### EXERCISE PROMPT
Write out all of the records precisely. Skip anything that is a picture.

### RECORDS PROVIDED

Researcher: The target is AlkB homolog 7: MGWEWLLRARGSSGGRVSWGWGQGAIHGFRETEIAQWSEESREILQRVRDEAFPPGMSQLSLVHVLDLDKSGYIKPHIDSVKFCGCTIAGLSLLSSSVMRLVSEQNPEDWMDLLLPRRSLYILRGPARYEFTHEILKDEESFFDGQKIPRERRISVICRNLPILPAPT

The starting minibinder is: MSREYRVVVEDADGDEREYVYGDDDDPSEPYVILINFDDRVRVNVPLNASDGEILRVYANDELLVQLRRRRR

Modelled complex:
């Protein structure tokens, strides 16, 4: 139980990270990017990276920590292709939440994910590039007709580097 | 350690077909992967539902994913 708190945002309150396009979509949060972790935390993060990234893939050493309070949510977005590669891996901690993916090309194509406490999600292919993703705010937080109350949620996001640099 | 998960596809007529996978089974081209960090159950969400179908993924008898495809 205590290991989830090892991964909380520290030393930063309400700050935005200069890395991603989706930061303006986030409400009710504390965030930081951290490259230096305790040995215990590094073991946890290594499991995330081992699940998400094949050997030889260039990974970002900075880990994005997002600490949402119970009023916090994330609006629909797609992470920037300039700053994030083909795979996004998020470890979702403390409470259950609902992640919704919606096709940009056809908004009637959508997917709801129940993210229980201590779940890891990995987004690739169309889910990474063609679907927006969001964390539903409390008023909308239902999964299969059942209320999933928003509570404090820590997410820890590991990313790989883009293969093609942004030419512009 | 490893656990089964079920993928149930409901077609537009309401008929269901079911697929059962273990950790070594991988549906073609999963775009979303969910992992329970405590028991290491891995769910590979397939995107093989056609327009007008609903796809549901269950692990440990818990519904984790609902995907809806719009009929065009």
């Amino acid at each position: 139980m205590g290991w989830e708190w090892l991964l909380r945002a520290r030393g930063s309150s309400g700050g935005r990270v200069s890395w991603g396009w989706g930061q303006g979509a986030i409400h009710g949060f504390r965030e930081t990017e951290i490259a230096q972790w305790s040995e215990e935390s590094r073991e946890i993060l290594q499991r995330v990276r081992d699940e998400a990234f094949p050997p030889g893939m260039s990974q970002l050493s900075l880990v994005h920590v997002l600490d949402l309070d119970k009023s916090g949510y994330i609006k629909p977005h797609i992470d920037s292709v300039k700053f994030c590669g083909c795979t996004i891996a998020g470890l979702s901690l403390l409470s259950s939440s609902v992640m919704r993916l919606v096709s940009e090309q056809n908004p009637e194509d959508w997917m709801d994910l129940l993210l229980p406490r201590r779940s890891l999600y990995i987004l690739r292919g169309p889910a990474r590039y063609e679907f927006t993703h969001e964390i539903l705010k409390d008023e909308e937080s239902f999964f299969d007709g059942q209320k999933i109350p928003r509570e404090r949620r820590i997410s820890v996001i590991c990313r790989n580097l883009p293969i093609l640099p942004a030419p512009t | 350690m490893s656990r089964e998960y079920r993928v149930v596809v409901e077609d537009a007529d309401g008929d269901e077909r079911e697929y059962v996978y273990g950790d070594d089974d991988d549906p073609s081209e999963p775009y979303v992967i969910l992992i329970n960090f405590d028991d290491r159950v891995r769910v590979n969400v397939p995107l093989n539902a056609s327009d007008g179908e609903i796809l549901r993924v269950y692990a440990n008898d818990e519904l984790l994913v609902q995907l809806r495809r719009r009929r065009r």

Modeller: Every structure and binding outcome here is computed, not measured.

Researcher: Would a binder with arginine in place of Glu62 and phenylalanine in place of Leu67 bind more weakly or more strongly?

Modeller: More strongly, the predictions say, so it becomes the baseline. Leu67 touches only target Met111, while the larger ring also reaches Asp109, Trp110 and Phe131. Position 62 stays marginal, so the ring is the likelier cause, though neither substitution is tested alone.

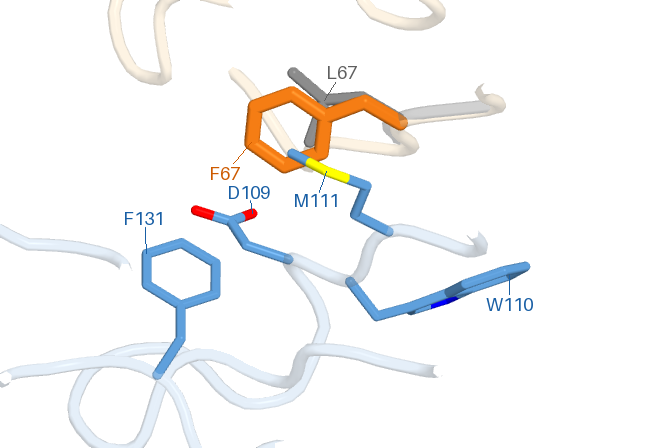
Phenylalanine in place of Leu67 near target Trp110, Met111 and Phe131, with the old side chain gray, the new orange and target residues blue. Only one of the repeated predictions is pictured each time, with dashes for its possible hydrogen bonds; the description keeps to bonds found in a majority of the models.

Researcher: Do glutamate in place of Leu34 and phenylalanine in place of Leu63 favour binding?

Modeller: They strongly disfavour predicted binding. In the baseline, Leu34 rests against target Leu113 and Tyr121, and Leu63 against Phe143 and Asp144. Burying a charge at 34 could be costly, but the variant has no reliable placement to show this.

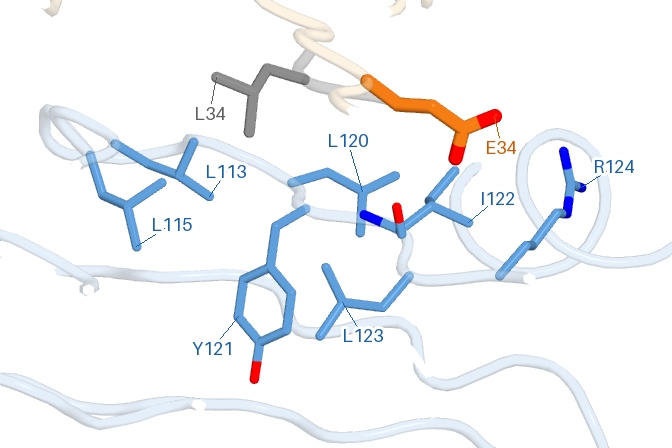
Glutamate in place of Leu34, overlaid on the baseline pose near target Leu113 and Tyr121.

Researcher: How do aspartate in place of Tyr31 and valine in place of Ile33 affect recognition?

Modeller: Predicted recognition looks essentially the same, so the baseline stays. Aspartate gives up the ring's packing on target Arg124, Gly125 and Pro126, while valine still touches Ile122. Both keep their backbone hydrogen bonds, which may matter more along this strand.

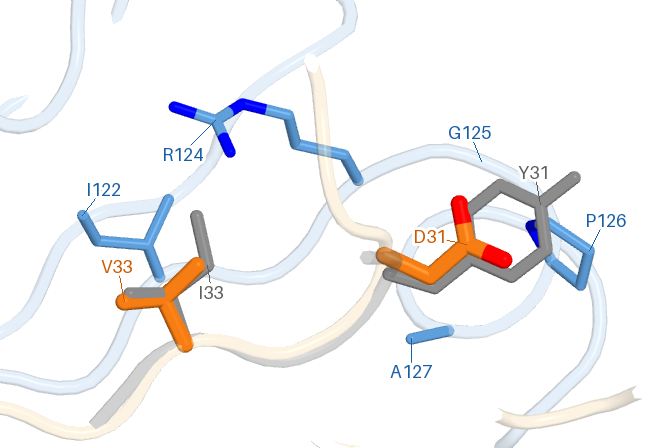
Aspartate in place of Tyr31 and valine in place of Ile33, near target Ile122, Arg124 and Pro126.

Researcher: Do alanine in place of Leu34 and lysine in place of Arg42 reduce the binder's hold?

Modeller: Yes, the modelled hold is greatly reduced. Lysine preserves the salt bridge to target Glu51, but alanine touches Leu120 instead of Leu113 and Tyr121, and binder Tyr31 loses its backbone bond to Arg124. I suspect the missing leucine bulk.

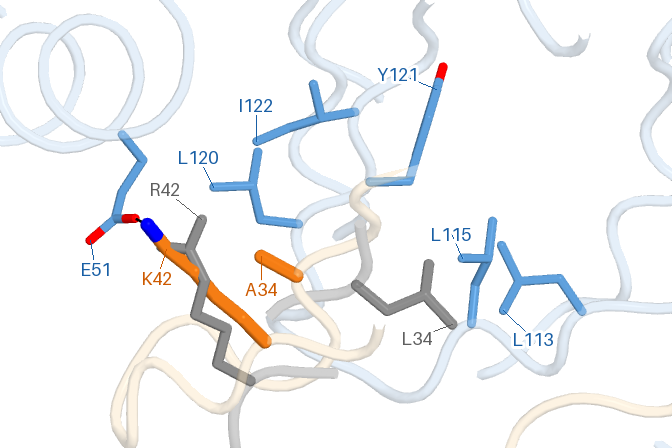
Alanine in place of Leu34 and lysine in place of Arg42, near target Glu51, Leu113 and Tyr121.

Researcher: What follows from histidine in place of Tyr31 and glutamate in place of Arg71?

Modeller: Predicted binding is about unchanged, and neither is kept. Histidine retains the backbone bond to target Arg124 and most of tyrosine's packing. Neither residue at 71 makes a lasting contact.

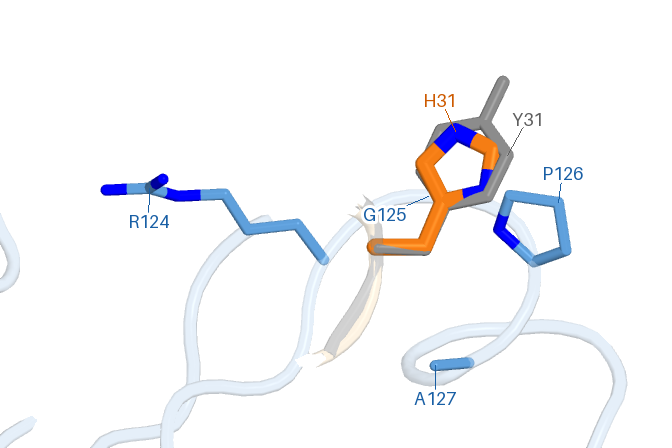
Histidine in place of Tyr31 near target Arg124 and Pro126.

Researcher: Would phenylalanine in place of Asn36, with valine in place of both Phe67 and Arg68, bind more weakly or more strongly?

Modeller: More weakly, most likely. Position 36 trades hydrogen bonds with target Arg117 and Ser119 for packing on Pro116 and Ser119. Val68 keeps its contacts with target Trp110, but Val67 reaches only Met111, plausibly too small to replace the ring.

### TASK RESPONSE
Researcher: The target is AlkB homolog 7: MGWEWLLRARGSSGGRVSWGWGQGAIHGFRETEIAQWSEESREILQRVRDEAFPPGMSQLSLVHVLDLDKSGYIKPHIDSVKFCGCTIAGLSLLSSSVMRLVSEQNPEDWMDLLLPRRSLYILRGPARYEFTHEILKDEESFFDGQKIPRERRISVICRNLPILPAPT

The starting minibinder is: MSREYRVVVEDADGDEREYVYGDDDDPSEPYVILINFDDRVRVNVPLNASDGEILRVYANDELLVQLRRRRR

Modelled complex:
């Protein structure tokens, strides 16, 4: 139980990270990017990276920590292709939440994910590039007709580097 | 350690077909992967539902994913 708190945002309150396009979509949060972790935390993060990234893939050493309070949510977005590669891996901690993916090309194509406490999600292919993703705010937080109350949620996001640099 | 998960596809007529996978089974081209960090159950969400179908993924008898495809 205590290991989830090892991964909380520290030393930063309400700050935005200069890395991603989706930061303006986030409400009710504390965030930081951290490259230096305790040995215990590094073991946890290594499991995330081992699940998400094949050997030889260039990974970002900075880990994005997002600490949402119970009023916090994330609006629909797609992470920037300039700053994030083909795979996004998020470890979702403390409470259950609902992640919704919606096709940009056809908004009637959508997917709801129940993210229980201590779940890891990995987004690739169309889910990474063609679907927006969001964390539903409390008023909308239902999964299969059942209320999933928003509570404090820590997410820890590991990313790989883009293969093609942004030419512009 | 490893656990089964079920993928149930409901077609537009309401008929269901079911697929059962273990950790070594991988549906073609999963775009979303969910992992329970405590028991290491891995769910590979397939995107093989056609327009007008609903796809549901269950692990440990818990519904984790609902995907809806719009009929065009």
């Amino acid at each position: 139980m205590g290991w989830e708190w090892l991964l909380r945002a520290r030393g930063s309150s309400g700050g935005r990270v200069s890395w991603g396009w989706g930061q303006g979509a986030i409400h009710g949060f504390r965030e930081t990017e951290i490259a230096q972790w305790s040995e215990e935390s590094r073991e946890i993060l290594q499991r995330v990276r081992d699940e998400a990234f094949p050997p030889g893939m260039s990974q970002l050493s900075l880990v994005h920590v997002l600490d949402l309070d119970k009023s916090g949510y994330i609006k629909p977005h797609i992470d920037s292709v300039k700053f994030c590669g083909c795979t996004i891996a998020g470890l979702s901690l403390l409470s259950s939440s609902v992640m919704r993916l919606v096709s940009e090309q056809n908004p009637e194509d959508w997917m709801d994910l129940l993210l229980p406490r201590r779940s890891l999600y990995i987004l690739r292919g169309p889910a990474r590039y063609e679907f927006t993703h969001e964390i539903l705010k409390d008023e909308e937080s239902f999964f299969d007709g059942q209320k999933i109350p928003r509570e404090r949620r820590i997410s820890v996001i590991c990313r790989n580097l883009p293969i093609l640099p942004a030419p512009t | 350690m490893s656990r089964e998960y079920r993928v149930v596809v409901e077609d537009a007529d309401g008929d269901e077909r079911e697929y059962v996978y273990g950790d070594d089974d991988d549906p073609s081209e999963p775009y979303v992967i969910l992992i329970n960090f405590d028991d290491r159950v891995r769910v590979n969400v397939p995107l093989n539902a056609s327009d007008g179908e609903i796809l549901r993924v269950y692990a440990n008898d818990e519904l984790l994913v609902q995907l809806r495809r719009r009929r065009r």

Modeller: Every structure and binding outcome here is computed, not measured.

Researcher: Would a binder with arginine in place of Glu62 and phenylalanine in place of Leu67 bind more weakly or more strongly?

Modeller: More strongly, the predictions say, so it becomes the baseline. Leu67 touches only target Met111, while the larger ring also reaches Asp109, Trp110 and Phe131. Position 62 stays marginal, so the ring is the likelier cause, though neither substitution is tested alone.

Phenylalanine in place of Leu67 near target Trp110, Met111 and Phe131, with the old side chain gray, the new orange and target residues blue. Only one of the repeated predictions is pictured each time, with dashes for its possible hydrogen bonds; the description keeps to bonds found in a majority of the models.

Researcher: Do glutamate in place of Leu34 and phenylalanine in place of Leu63 favour binding?

Modeller: They strongly disfavour predicted binding. In the baseline, Leu34 rests against target Leu113 and Tyr121, and Leu63 against Phe143 and Asp144. Burying a charge at 34 could be costly, but the variant has no reliable placement to show this.

Glutamate in place of Leu34, overlaid on the baseline pose near target Leu113 and Tyr121.

Researcher: How do aspartate in place of Tyr31 and valine in place of Ile33 affect recognition?

Modeller: Predicted recognition looks essentially the same, so the baseline stays. Aspartate gives up the ring's packing on target Arg124, Gly125 and Pro126, while valine still touches Ile122. Both keep their backbone hydrogen bonds, which may matter more along this strand.

Aspartate in place of Tyr31 and valine in place of Ile33, near target Ile122, Arg124 and Pro126.

Researcher: Do alanine in place of Leu34 and lysine in place of Arg42 reduce the binder's hold?

Modeller: Yes, the modelled hold is greatly reduced. Lysine preserves the salt bridge to target Glu51, but alanine touches Leu120 instead of Leu113 and Tyr121, and binder Tyr31 loses its backbone bond to Arg124. I suspect the missing leucine bulk.

Alanine in place of Leu34 and lysine in place of Arg42, near target Glu51, Leu113 and Tyr121.

Researcher: What follows from histidine in place of Tyr31 and glutamate in place of Arg71?

Modeller: Predicted binding is about unchanged, and neither is kept. Histidine retains the backbone bond to target Arg124 and most of tyrosine's packing. Neither residue at 71 makes a lasting contact.

Histidine in place of Tyr31 near target Arg124 and Pro126.

Researcher: Would phenylalanine in place of Asn36, with valine in place of both Phe67 and Arg68, bind more weakly or more strongly?

Modeller: More weakly, most likely. Position 36 trades hydrogen bonds with target Arg117 and Ser119 for packing on Pro116 and Ser119. Val68 keeps its contacts with target Trp110, but Val67 reaches only Met111, plausibly too small to replace the ring.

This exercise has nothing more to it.